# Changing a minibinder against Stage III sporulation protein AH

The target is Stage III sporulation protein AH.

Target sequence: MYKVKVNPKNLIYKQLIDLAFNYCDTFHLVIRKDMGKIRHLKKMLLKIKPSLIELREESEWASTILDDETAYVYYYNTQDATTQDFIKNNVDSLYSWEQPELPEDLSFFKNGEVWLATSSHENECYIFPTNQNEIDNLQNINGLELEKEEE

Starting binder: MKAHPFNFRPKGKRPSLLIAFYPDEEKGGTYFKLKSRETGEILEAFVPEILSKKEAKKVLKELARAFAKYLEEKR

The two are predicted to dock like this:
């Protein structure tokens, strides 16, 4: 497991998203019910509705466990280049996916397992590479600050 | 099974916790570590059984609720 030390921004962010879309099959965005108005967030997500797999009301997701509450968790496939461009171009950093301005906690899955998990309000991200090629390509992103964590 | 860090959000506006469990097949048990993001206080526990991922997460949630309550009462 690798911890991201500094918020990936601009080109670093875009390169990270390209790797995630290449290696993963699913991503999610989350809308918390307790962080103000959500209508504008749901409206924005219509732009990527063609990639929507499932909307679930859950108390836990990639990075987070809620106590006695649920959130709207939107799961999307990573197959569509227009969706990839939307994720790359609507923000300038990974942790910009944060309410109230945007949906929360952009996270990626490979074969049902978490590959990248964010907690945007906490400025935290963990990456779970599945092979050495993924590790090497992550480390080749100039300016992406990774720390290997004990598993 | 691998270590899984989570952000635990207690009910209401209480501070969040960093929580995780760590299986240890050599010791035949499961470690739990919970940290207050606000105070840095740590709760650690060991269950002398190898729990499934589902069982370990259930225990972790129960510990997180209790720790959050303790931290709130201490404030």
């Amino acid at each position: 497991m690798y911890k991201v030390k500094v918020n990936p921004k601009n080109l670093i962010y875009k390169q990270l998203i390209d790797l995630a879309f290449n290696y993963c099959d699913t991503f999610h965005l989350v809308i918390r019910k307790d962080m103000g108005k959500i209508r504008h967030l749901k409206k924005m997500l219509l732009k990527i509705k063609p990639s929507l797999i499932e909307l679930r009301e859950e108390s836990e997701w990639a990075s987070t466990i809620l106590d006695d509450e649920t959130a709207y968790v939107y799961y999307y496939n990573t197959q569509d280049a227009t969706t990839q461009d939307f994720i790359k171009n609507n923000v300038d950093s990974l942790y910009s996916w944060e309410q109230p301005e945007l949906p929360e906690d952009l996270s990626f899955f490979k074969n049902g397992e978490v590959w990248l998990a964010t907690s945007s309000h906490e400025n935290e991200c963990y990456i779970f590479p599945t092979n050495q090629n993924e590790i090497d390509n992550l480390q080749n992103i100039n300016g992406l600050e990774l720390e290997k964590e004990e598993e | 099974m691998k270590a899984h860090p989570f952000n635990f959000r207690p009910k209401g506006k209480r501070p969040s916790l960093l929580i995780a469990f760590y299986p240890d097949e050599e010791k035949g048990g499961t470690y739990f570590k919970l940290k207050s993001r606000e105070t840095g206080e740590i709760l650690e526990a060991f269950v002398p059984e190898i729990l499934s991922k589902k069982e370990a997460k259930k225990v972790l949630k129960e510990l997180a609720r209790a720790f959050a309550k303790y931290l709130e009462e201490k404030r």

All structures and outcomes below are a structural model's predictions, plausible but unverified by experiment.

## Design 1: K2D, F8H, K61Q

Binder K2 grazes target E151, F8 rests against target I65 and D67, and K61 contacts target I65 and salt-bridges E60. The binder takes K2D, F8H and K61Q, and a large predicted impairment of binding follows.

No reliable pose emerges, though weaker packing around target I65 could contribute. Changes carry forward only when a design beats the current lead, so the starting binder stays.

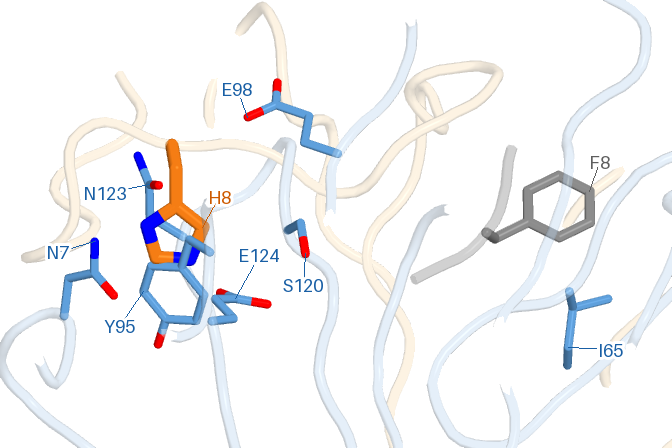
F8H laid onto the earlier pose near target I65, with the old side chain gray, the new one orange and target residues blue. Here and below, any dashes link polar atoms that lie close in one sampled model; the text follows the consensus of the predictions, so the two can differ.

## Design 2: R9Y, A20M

• PROMPT: Give the listing again word for word. Skip any pictures.

• SOLUTION FOR THIS EXERCISE:
# Changing a minibinder against Stage III sporulation protein AH

The target is Stage III sporulation protein AH.

Target sequence: MYKVKVNPKNLIYKQLIDLAFNYCDTFHLVIRKDMGKIRHLKKMLLKIKPSLIELREESEWASTILDDETAYVYYYNTQDATTQDFIKNNVDSLYSWEQPELPEDLSFFKNGEVWLATSSHENECYIFPTNQNEIDNLQNINGLELEKEEE

Starting binder: MKAHPFNFRPKGKRPSLLIAFYPDEEKGGTYFKLKSRETGEILEAFVPEILSKKEAKKVLKELARAFAKYLEEKR

The two are predicted to dock like this:
């Protein structure tokens, strides 16, 4: 497991998203019910509705466990280049996916397992590479600050 | 099974916790570590059984609720 030390921004962010879309099959965005108005967030997500797999009301997701509450968790496939461009171009950093301005906690899955998990309000991200090629390509992103964590 | 860090959000506006469990097949048990993001206080526990991922997460949630309550009462 690798911890991201500094918020990936601009080109670093875009390169990270390209790797995630290449290696993963699913991503999610989350809308918390307790962080103000959500209508504008749901409206924005219509732009990527063609990639929507499932909307679930859950108390836990990639990075987070809620106590006695649920959130709207939107799961999307990573197959569509227009969706990839939307994720790359609507923000300038990974942790910009944060309410109230945007949906929360952009996270990626490979074969049902978490590959990248964010907690945007906490400025935290963990990456779970599945092979050495993924590790090497992550480390080749100039300016992406990774720390290997004990598993 | 691998270590899984989570952000635990207690009910209401209480501070969040960093929580995780760590299986240890050599010791035949499961470690739990919970940290207050606000105070840095740590709760650690060991269950002398190898729990499934589902069982370990259930225990972790129960510990997180209790720790959050303790931290709130201490404030």
């Amino acid at each position: 497991m690798y911890k991201v030390k500094v918020n990936p921004k601009n080109l670093i962010y875009k390169q990270l998203i390209d790797l995630a879309f290449n290696y993963c099959d699913t991503f999610h965005l989350v809308i918390r019910k307790d962080m103000g108005k959500i209508r504008h967030l749901k409206k924005m997500l219509l732009k990527i509705k063609p990639s929507l797999i499932e909307l679930r009301e859950e108390s836990e997701w990639a990075s987070t466990i809620l106590d006695d509450e649920t959130a709207y968790v939107y799961y999307y496939n990573t197959q569509d280049a227009t969706t990839q461009d939307f994720i790359k171009n609507n923000v300038d950093s990974l942790y910009s996916w944060e309410q109230p301005e945007l949906p929360e906690d952009l996270s990626f899955f490979k074969n049902g397992e978490v590959w990248l998990a964010t907690s945007s309000h906490e400025n935290e991200c963990y990456i779970f590479p599945t092979n050495q090629n993924e590790i090497d390509n992550l480390q080749n992103i100039n300016g992406l600050e990774l720390e290997k964590e004990e598993e | 099974m691998k270590a899984h860090p989570f952000n635990f959000r207690p009910k209401g506006k209480r501070p969040s916790l960093l929580i995780a469990f760590y299986p240890d097949e050599e010791k035949g048990g499961t470690y739990f570590k919970l940290k207050s993001r606000e105070t840095g206080e740590i709760l650690e526990a060991f269950v002398p059984e190898i729990l499934s991922k589902k069982e370990a997460k259930k225990v972790l949630k129960e510990l997180a609720r209790a720790f959050a309550k303790y931290l709130e009462e201490k404030r």

All structures and outcomes below are a structural model's predictions, plausible but unverified by experiment.

## Design 1: K2D, F8H, K61Q

Binder K2 grazes target E151, F8 rests against target I65 and D67, and K61 contacts target I65 and salt-bridges E60. The binder takes K2D, F8H and K61Q, and a large predicted impairment of binding follows.

No reliable pose emerges, though weaker packing around target I65 could contribute. Changes carry forward only when a design beats the current lead, so the starting binder stays.

F8H laid onto the earlier pose near target I65, with the old side chain gray, the new one orange and target residues blue. Here and below, any dashes link polar atoms that lie close in one sampled model; the text follows the consensus of the predictions, so the two can differ.

## Design 2: R9Y, A20M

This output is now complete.